After being exiled from Rome, Coriolanus seeks out Aufidius in the Volscian capital of Antium and offers to let Aufidius kill him, to spite the country that banished him. Moved by his plight and honoured to fight alongside the great general, Aufidius and his superiors embrace Coriolanus and allow him to lead a new assault on the city so that he can claim vengeance on the city which he feels betrayed him. Coriolanus and Aufidius lead a Volscian attack on Rome. Panicked, Rome sends General Titus to persuade Coriolanus to halt his crusade for vengeance; when Titus reports his failure, Senator Menenius follows but is also shunned. In response, Menenius, who has seemingly lost all hope in Coriolanus and Rome, commits suicide by a river bank. Finally, Volumnia is sent to meet with her son, along with Coriolanus's wife Virgilia and his son. Volumnia succeeds in dissuading her son from destroying Rome and Coriolanus makes peace between the Volscians and the Romans alongside General Cominius. When Coriolanus returns to the Volscian border, he is confronted by Aufidius and his men, who now also brand him as a traitor. They call him Martius and refuse to call him by his "stolen name" of Coriolanus. Aufidius explains to Coriolanus how he put aside his hatred so that they could conquer Rome but now that Coriolanus has prevented this, he has betrayed the promise between them. For this betrayal, Aufidius and his men attack and kill Coriolanus.

== Production ==

The film was produced on a budget of US$7.7 million. It was filmed in Belgrade and other areas of Serbia using many locals as extras, as well as Montenegro and the UK. Filming employed local extras and capitalized on the raw landscapes to mirror the war-torn environment of Shakespeare’s narrative.

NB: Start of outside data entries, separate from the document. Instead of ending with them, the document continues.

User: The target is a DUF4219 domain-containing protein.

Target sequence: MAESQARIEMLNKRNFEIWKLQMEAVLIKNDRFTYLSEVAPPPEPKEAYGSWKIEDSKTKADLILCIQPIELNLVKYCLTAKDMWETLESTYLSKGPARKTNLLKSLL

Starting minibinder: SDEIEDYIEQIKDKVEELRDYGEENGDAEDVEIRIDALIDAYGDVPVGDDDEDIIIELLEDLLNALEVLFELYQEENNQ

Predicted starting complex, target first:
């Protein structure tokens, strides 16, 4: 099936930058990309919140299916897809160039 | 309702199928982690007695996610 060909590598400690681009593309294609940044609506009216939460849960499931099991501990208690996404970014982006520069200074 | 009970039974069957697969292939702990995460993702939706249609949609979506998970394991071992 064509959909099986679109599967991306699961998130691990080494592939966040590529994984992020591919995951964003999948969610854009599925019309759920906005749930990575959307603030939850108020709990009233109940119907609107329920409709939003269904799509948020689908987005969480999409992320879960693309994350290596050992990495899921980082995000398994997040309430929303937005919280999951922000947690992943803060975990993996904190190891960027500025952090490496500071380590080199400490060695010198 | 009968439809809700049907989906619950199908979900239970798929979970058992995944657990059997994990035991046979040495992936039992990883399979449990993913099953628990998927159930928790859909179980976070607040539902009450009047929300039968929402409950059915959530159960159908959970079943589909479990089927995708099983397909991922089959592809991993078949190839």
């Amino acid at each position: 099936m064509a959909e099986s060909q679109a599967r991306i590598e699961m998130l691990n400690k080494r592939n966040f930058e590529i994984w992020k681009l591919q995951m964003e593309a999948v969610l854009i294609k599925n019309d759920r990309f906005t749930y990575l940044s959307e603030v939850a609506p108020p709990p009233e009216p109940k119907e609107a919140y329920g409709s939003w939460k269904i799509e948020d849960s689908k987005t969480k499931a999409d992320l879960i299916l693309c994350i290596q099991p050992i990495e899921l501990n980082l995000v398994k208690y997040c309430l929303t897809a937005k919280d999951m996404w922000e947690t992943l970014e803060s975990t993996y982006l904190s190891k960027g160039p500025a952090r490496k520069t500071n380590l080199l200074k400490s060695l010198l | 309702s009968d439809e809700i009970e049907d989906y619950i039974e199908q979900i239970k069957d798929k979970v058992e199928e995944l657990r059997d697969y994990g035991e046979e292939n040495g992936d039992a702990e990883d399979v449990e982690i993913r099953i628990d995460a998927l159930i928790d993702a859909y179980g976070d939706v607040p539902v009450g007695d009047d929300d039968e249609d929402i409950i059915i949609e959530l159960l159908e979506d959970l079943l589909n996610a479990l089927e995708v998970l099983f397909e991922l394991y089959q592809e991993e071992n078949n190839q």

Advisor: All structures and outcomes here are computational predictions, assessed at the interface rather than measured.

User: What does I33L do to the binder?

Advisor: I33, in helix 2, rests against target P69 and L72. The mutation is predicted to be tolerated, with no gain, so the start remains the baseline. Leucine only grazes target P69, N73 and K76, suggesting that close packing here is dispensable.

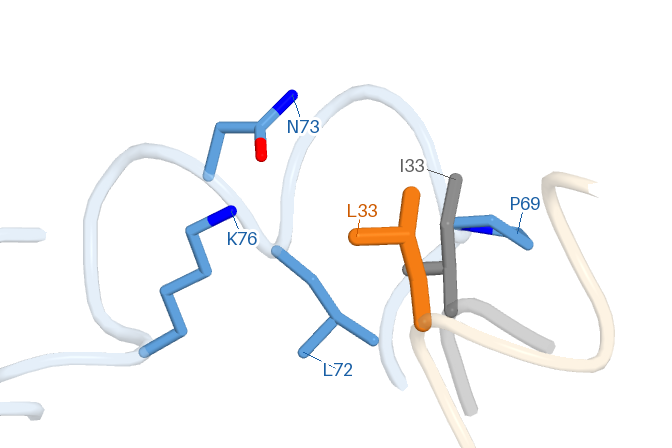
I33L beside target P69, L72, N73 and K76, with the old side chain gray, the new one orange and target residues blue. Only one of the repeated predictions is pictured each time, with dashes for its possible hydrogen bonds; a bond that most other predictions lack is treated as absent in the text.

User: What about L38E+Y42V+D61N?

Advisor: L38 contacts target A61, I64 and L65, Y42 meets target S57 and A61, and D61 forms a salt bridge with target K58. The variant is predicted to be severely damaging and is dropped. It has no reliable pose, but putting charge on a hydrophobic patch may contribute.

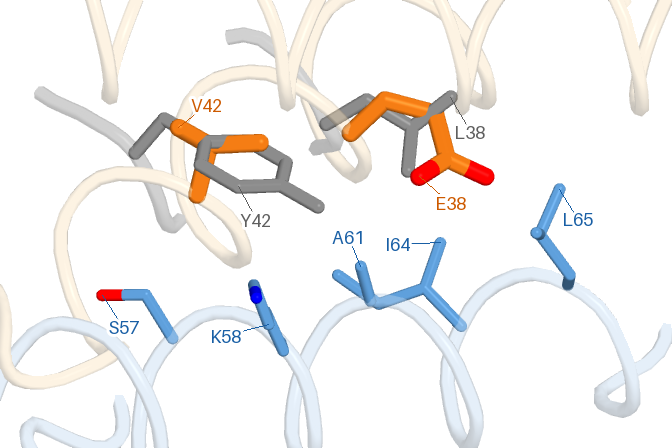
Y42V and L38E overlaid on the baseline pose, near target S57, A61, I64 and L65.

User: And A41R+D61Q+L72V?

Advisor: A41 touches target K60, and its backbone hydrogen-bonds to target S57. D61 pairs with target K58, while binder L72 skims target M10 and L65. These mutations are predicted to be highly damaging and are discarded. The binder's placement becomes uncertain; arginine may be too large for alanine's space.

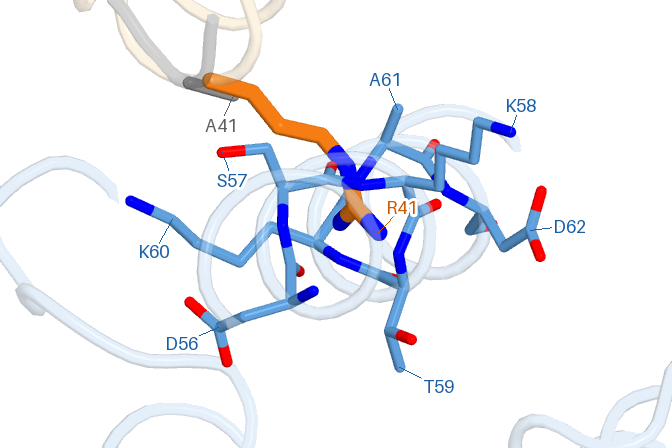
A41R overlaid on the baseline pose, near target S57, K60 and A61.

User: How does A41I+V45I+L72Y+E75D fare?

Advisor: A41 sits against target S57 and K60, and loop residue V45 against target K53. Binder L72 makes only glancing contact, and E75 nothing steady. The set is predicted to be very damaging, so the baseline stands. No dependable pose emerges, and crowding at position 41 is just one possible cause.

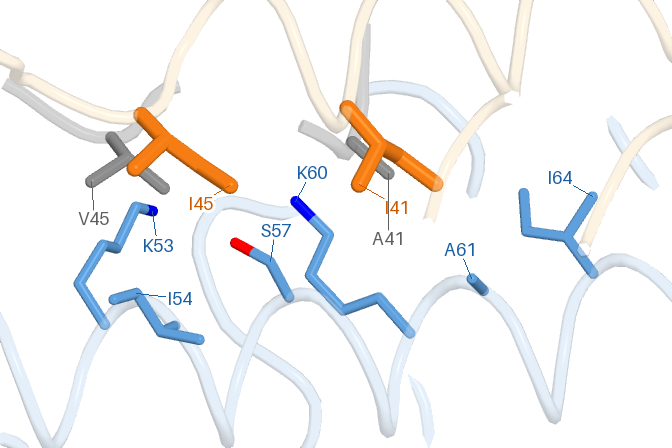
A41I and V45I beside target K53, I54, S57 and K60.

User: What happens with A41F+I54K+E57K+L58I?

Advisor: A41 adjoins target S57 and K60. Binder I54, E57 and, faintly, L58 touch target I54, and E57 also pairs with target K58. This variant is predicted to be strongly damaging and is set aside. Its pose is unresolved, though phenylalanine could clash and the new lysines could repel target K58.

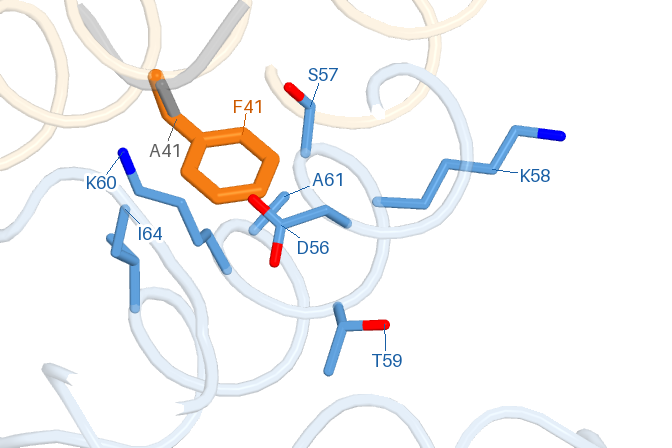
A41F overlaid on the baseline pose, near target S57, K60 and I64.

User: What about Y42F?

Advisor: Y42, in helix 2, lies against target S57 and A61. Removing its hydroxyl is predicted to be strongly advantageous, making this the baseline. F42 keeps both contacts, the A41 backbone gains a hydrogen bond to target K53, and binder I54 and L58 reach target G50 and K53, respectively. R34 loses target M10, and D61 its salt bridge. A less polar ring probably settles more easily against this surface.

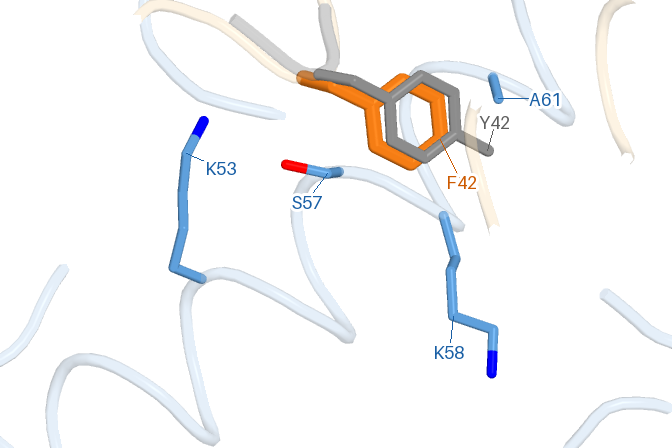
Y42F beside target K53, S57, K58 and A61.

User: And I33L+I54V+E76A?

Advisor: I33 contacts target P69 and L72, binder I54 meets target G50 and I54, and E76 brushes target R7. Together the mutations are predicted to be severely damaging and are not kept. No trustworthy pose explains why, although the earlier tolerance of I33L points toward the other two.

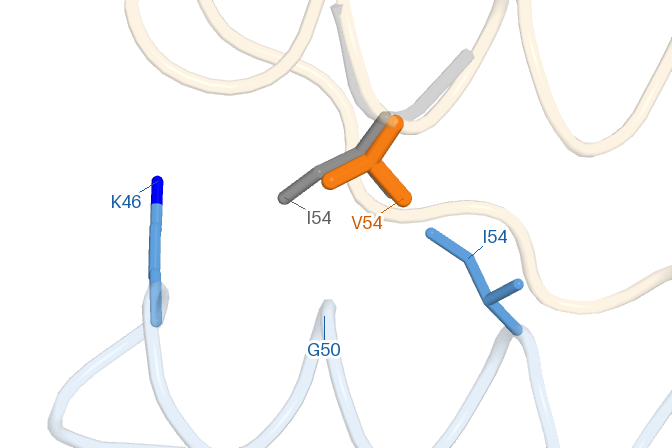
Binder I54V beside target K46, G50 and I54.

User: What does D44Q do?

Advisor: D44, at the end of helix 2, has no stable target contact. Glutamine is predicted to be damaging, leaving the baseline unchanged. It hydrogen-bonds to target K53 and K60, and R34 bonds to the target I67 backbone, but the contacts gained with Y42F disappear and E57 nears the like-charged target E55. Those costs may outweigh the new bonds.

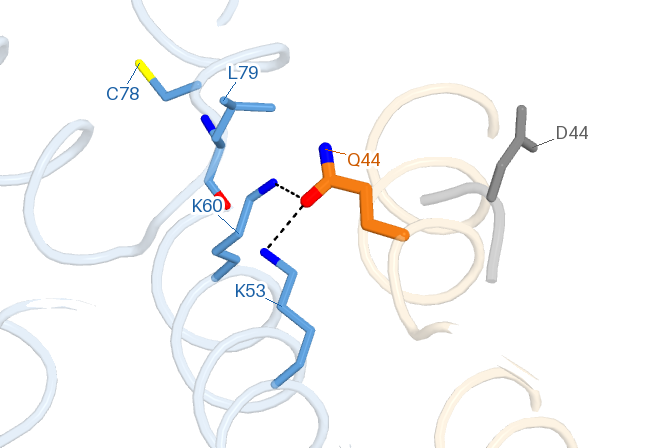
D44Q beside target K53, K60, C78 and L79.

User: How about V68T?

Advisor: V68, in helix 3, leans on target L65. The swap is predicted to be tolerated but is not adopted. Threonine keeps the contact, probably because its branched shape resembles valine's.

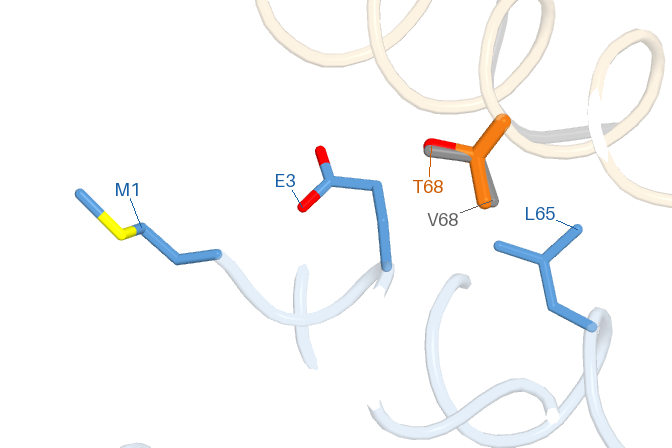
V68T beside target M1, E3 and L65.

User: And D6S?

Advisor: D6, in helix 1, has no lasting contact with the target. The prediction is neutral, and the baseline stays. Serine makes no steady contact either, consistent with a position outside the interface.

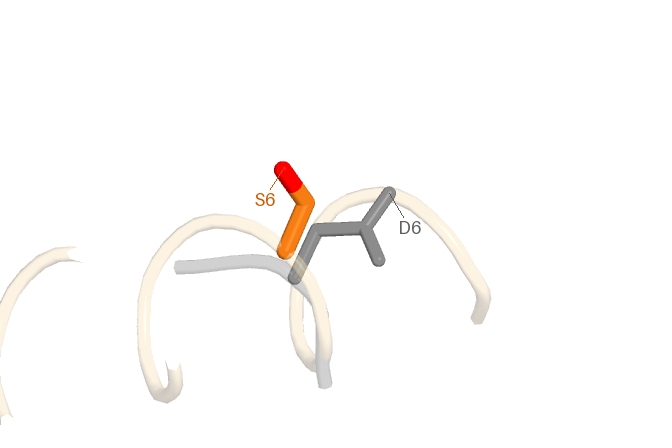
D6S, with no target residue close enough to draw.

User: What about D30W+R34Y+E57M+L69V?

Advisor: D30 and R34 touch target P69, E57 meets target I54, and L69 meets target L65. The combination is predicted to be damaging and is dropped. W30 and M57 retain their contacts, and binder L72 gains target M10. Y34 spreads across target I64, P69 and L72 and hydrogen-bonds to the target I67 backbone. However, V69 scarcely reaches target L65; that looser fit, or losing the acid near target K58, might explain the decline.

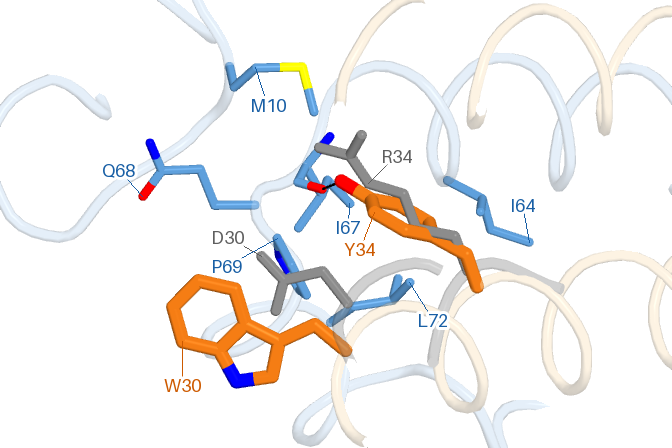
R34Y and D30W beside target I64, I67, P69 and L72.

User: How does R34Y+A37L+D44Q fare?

The screenplay, adapted by John Logan, preserved Shakespeare's original language while translating the drama into a modern political and military context. Cinematography by Barry Ackroyd added a documentary-style aesthetic.

== Release and distribution ==
The film premiered in Competition at the 61st Berlin International Film Festival on 14 February 2011 and it opened the 2011 Belgrade International Film Festival. On 2 December of that year, it opened in New York City and Los Angeles. The film was shown on a limited basis in other large US cities, such as Chicago. It received a full UK cinema release on 20 January 2012 after premiering at London's Curzon Mayfair cinema on 5 January.

=== Home media ===
Coriolanus was released by Anchor Bay Home Entertainment on DVD and Blu-ray in the United States on 29 May 2012. Both home media formats of the film contain director commentary with Ralph Fiennes and a behind-the-scenes featurette entitled The Making of Coriolanus. The film was later released on DVD and Blu-ray in the United Kingdom by Lionsgate Films on 4 June 2012, containing the same director commentary audio track but replacing the Making of... featurette with Behind The Scenes of Coriolanus with Will Young.

== Reception ==
=== Critical response ===
Coriolanus received positive reviews. It holds an approval rating of 92% on Rotten Tomatoes based on 151 reviews, with an average rating of 7.38/10. The website's critical consensus states: "Visceral and visually striking, Ralph Fiennes' Coriolanus proves Shakespeare can still be both electrifying and relevant in a modern context." On Metacritic, the film has a weighted average score of 79 out of 100, based on 32 critics, indicating "generally favorable reviews".

Katherine Monk of The Vancouver Sun gave the film a rating of three and a half out of five stars, stating that "Coriolanus not only finds all the contemporary parallels, it reiterates the tragedy of the endlessly exploited patriot who hopes to earn love at the end of a barrel". Manohla Dargis of The New York Times wrote in her review, "Mr. Fiennes has made smart choices here, notably by surrounding himself with a strong secondary cast".

=== Accolades ===
The film was nominated for Golden Berlin Bear award at the 61st Berlin International Film Festival. Ralph Fiennes was nominated for the BAFTA Award for Outstanding Debut by a British Writer, Director or Producer at the 65th British Academy Film Awards.